The coarse grain zone showed bigger grain size and lower grain boundary density as compared to fine grain zone. The average diameter of intermetallic phases was 201.3 nm in coarse grain zone, while its vale was 79.8 nm in fine grain zone. The alloying element content in intermetallic phases in coarse grain zone was 33% to 48% higher than that in fine grain zone. The alloying element depletion zone adjacent to intermetallic phases in coarse grain zone showed a bigger width and more severe element depletion. The coarse grain zone in alloys exhibited bigger electrochemical heterogeneity when compared to fine grain zone.

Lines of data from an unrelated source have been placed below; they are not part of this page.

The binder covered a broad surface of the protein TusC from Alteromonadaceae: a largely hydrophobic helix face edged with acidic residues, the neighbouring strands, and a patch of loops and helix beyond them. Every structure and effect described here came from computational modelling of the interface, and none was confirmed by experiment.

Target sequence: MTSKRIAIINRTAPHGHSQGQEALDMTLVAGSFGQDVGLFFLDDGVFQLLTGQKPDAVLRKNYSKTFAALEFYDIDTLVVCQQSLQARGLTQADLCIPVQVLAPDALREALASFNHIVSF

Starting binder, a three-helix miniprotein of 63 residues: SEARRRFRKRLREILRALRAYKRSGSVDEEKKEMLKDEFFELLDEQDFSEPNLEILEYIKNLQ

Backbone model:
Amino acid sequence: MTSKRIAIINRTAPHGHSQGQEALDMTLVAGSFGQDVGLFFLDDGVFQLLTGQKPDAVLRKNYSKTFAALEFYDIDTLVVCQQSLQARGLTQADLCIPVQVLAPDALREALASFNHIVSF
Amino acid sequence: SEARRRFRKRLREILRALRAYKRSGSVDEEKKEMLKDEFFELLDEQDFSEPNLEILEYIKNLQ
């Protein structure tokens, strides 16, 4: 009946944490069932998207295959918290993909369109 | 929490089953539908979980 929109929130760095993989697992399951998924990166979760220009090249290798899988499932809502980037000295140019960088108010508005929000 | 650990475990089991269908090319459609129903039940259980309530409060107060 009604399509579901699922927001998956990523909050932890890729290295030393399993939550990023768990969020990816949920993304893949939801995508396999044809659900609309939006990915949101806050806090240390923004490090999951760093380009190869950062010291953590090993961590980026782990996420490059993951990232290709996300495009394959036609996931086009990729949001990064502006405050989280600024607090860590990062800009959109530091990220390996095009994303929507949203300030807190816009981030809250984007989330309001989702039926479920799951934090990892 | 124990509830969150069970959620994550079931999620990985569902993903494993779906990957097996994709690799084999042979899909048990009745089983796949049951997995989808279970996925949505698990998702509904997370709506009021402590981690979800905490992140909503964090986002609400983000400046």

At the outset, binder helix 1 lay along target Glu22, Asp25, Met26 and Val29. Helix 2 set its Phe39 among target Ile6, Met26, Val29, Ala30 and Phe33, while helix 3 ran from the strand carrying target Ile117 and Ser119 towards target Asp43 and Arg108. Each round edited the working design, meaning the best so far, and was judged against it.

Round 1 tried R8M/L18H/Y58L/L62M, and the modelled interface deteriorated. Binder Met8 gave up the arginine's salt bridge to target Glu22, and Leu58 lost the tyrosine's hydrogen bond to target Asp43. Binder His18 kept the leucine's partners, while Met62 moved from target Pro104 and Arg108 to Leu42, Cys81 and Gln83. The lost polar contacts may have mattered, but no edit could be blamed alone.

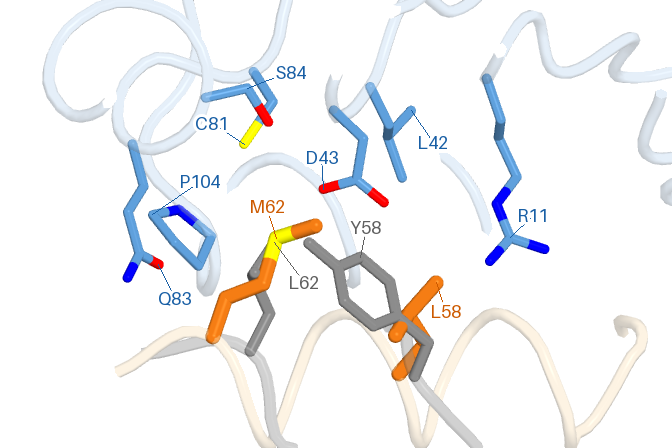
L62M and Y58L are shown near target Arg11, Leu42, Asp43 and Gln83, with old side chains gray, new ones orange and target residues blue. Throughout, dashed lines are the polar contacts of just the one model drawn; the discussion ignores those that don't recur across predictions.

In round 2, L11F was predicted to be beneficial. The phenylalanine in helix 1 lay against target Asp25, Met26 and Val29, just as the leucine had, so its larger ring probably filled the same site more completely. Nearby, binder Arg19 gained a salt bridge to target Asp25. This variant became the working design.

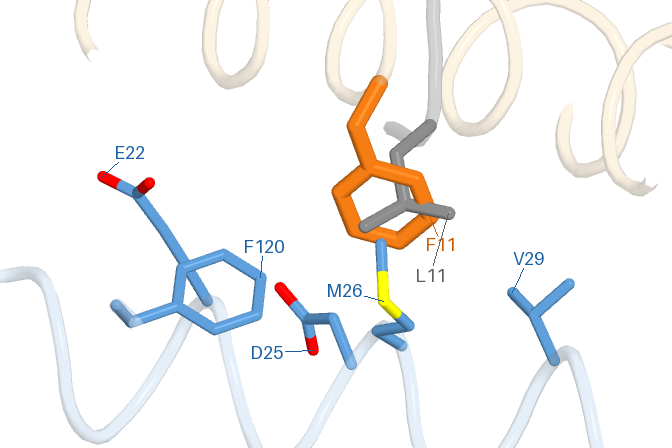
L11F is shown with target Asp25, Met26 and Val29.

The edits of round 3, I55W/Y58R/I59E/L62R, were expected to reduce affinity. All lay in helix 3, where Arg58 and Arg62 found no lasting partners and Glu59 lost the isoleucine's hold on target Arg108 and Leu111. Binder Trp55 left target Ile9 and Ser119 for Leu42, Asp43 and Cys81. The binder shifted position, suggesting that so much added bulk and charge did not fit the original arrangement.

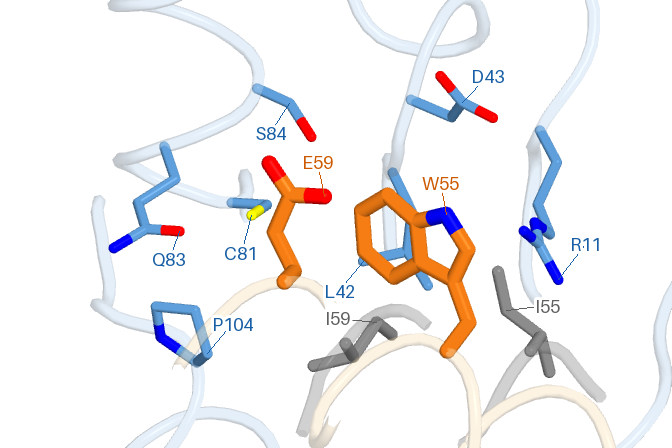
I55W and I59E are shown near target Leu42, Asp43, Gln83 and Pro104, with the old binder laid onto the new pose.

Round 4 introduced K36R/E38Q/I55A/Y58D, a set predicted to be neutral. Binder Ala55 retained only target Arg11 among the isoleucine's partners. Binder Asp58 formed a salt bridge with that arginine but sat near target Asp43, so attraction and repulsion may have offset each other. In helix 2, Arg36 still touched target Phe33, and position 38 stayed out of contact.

The passive film that formed on coarse grain zone had a thicker thickness and a point defect density of 2.4 × 10²⁴ m⁻³, while the film on fine grain zone had a thinner thickness and a point defect density of 4.0 × 10²³ m⁻³. The thickness of space charge layer of passive film to sintered alloys decreased with the increasing content of fine grains. The film resistance was 3.25 × 10⁵ Ωcm² on coarse grain zone, while it was 6.46 × 10⁵ Ωcm² on fine grain zone. The passive potential range of sintered alloys increased from 457 mV to 678 mV, while the corrosion current density decreased from 8.59 × 10⁻⁷ A/cm² to 6.78 × 10⁻⁷ A/cm² as the fine grain zone increased from 0% to 100%, which implied that the corrosion resistance of alloys increased with the increasing content of fine grains. The passive film on coarse grain zone exhibited bigger corrosion cavities after pitting initiation as compared to that on fine grain zone. The passive film formed on fine grain zone showed a better corrosion resistance. The protectiveness of passive film was mainly determined by defect density rather than the thickness in this work.